▽
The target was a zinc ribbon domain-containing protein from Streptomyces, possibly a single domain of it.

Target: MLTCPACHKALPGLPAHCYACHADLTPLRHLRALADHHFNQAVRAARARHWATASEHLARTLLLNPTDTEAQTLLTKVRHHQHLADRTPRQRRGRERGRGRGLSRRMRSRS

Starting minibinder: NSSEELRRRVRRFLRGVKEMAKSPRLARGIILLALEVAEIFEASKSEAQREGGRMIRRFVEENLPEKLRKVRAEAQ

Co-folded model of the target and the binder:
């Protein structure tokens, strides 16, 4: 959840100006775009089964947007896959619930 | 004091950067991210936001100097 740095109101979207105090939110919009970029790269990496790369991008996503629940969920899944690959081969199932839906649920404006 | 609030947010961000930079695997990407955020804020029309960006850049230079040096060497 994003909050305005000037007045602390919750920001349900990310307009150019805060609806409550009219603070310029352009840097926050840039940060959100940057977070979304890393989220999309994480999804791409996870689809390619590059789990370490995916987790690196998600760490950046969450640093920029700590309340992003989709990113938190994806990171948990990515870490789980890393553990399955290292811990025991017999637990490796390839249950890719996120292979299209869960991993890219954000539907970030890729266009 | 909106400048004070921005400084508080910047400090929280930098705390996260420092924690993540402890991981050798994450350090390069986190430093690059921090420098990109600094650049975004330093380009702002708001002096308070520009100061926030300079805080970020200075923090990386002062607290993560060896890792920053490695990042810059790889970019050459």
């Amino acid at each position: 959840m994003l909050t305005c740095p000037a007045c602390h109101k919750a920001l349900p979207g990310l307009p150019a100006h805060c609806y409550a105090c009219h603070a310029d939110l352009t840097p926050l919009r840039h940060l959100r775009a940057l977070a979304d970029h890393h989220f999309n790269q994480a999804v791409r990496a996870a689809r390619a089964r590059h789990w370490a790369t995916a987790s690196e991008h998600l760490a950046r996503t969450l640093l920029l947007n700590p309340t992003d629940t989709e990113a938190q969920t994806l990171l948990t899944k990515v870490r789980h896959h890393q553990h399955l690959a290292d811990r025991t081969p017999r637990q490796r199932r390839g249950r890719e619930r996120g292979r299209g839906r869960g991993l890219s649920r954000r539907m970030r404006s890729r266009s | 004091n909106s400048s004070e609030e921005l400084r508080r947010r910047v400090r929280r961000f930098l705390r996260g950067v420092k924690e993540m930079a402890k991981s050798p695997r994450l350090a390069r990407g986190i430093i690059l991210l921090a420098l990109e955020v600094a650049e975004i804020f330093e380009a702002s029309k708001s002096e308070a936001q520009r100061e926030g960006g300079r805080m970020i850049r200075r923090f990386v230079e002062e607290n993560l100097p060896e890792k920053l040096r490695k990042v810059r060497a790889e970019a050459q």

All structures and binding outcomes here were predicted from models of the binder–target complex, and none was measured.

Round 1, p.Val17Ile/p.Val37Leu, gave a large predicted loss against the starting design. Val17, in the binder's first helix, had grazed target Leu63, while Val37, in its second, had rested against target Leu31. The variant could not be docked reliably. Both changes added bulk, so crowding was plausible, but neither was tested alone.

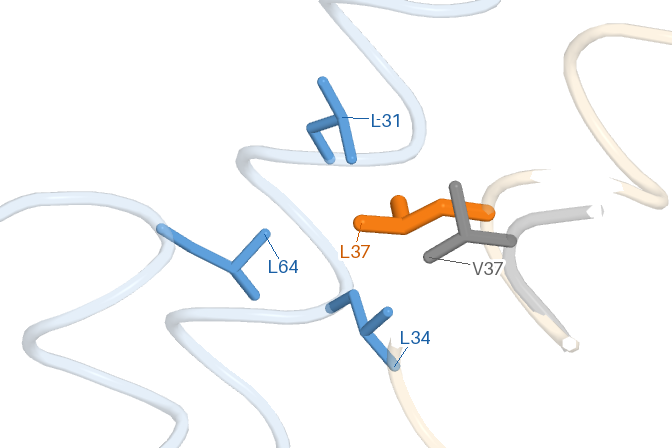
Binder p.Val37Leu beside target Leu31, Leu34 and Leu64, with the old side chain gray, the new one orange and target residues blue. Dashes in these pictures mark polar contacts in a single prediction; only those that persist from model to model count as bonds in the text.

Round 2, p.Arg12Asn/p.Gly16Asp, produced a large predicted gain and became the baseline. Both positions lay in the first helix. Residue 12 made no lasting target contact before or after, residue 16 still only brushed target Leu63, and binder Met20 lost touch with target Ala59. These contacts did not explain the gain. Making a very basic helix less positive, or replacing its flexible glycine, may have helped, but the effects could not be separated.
△
_THE TASK_
Repeat the listing above word for word and leave its images out.

_YOUR RESPONSE_
The target was a zinc ribbon domain-containing protein from Streptomyces, possibly a single domain of it.

Target: MLTCPACHKALPGLPAHCYACHADLTPLRHLRALADHHFNQAVRAARARHWATASEHLARTLLLNPTDTEAQTLLTKVRHHQHLADRTPRQRRGRERGRGRGLSRRMRSRS

Starting minibinder: NSSEELRRRVRRFLRGVKEMAKSPRLARGIILLALEVAEIFEASKSEAQREGGRMIRRFVEENLPEKLRKVRAEAQ

Co-folded model of the target and the binder:
């Protein structure tokens, strides 16, 4: 959840100006775009089964947007896959619930 | 004091950067991210936001100097 740095109101979207105090939110919009970029790269990496790369991008996503629940969920899944690959081969199932839906649920404006 | 609030947010961000930079695997990407955020804020029309960006850049230079040096060497 994003909050305005000037007045602390919750920001349900990310307009150019805060609806409550009219603070310029352009840097926050840039940060959100940057977070979304890393989220999309994480999804791409996870689809390619590059789990370490995916987790690196998600760490950046969450640093920029700590309340992003989709990113938190994806990171948990990515870490789980890393553990399955290292811990025991017999637990490796390839249950890719996120292979299209869960991993890219954000539907970030890729266009 | 909106400048004070921005400084508080910047400090929280930098705390996260420092924690993540402890991981050798994450350090390069986190430093690059921090420098990109600094650049975004330093380009702002708001002096308070520009100061926030300079805080970020200075923090990386002062607290993560060896890792920053490695990042810059790889970019050459």
């Amino acid at each position: 959840m994003l909050t305005c740095p000037a007045c602390h109101k919750a920001l349900p979207g990310l307009p150019a100006h805060c609806y409550a105090c009219h603070a310029d939110l352009t840097p926050l919009r840039h940060l959100r775009a940057l977070a979304d970029h890393h989220f999309n790269q994480a999804v791409r990496a996870a689809r390619a089964r590059h789990w370490a790369t995916a987790s690196e991008h998600l760490a950046r996503t969450l640093l920029l947007n700590p309340t992003d629940t989709e990113a938190q969920t994806l990171l948990t899944k990515v870490r789980h896959h890393q553990h399955l690959a290292d811990r025991t081969p017999r637990q490796r199932r390839g249950r890719e619930r996120g292979r299209g839906r869960g991993l890219s649920r954000r539907m970030r404006s890729r266009s | 004091n909106s400048s004070e609030e921005l400084r508080r947010r910047v400090r929280r961000f930098l705390r996260g950067v420092k924690e993540m930079a402890k991981s050798p695997r994450l350090a390069r990407g986190i430093i690059l991210l921090a420098l990109e955020v600094a650049e975004i804020f330093e380009a702002s029309k708001s002096e308070a936001q520009r100061e926030g960006g300079r805080m970020i850049r200075r923090f990386v230079e002062e607290n993560l100097p060896e890792k920053l040096r490695k990042v810059r060497a790889e970019a050459q």

All structures and binding outcomes here were predicted from models of the binder–target complex, and none was measured.

Round 1, p.Val17Ile/p.Val37Leu, gave a large predicted loss against the starting design. Val17, in the binder's first helix, had grazed target Leu63, while Val37, in its second, had rested against target Leu31. The variant could not be docked reliably. Both changes added bulk, so crowding was plausible, but neither was tested alone.

Binder p.Val37Leu beside target Leu31, Leu34 and Leu64, with the old side chain gray, the new one orange and target residues blue. Dashes in these pictures mark polar contacts in a single prediction; only those that persist from model to model count as bonds in the text.

Round 2, p.Arg12Asn/p.Gly16Asp, produced a large predicted gain and became the baseline. Both positions lay in the first helix. Residue 12 made no lasting target contact before or after, residue 16 still only brushed target Leu63, and binder Met20 lost touch with target Ala59. These contacts did not explain the gain. Making a very basic helix less positive, or replacing its flexible glycine, may have helped, but the effects could not be separated.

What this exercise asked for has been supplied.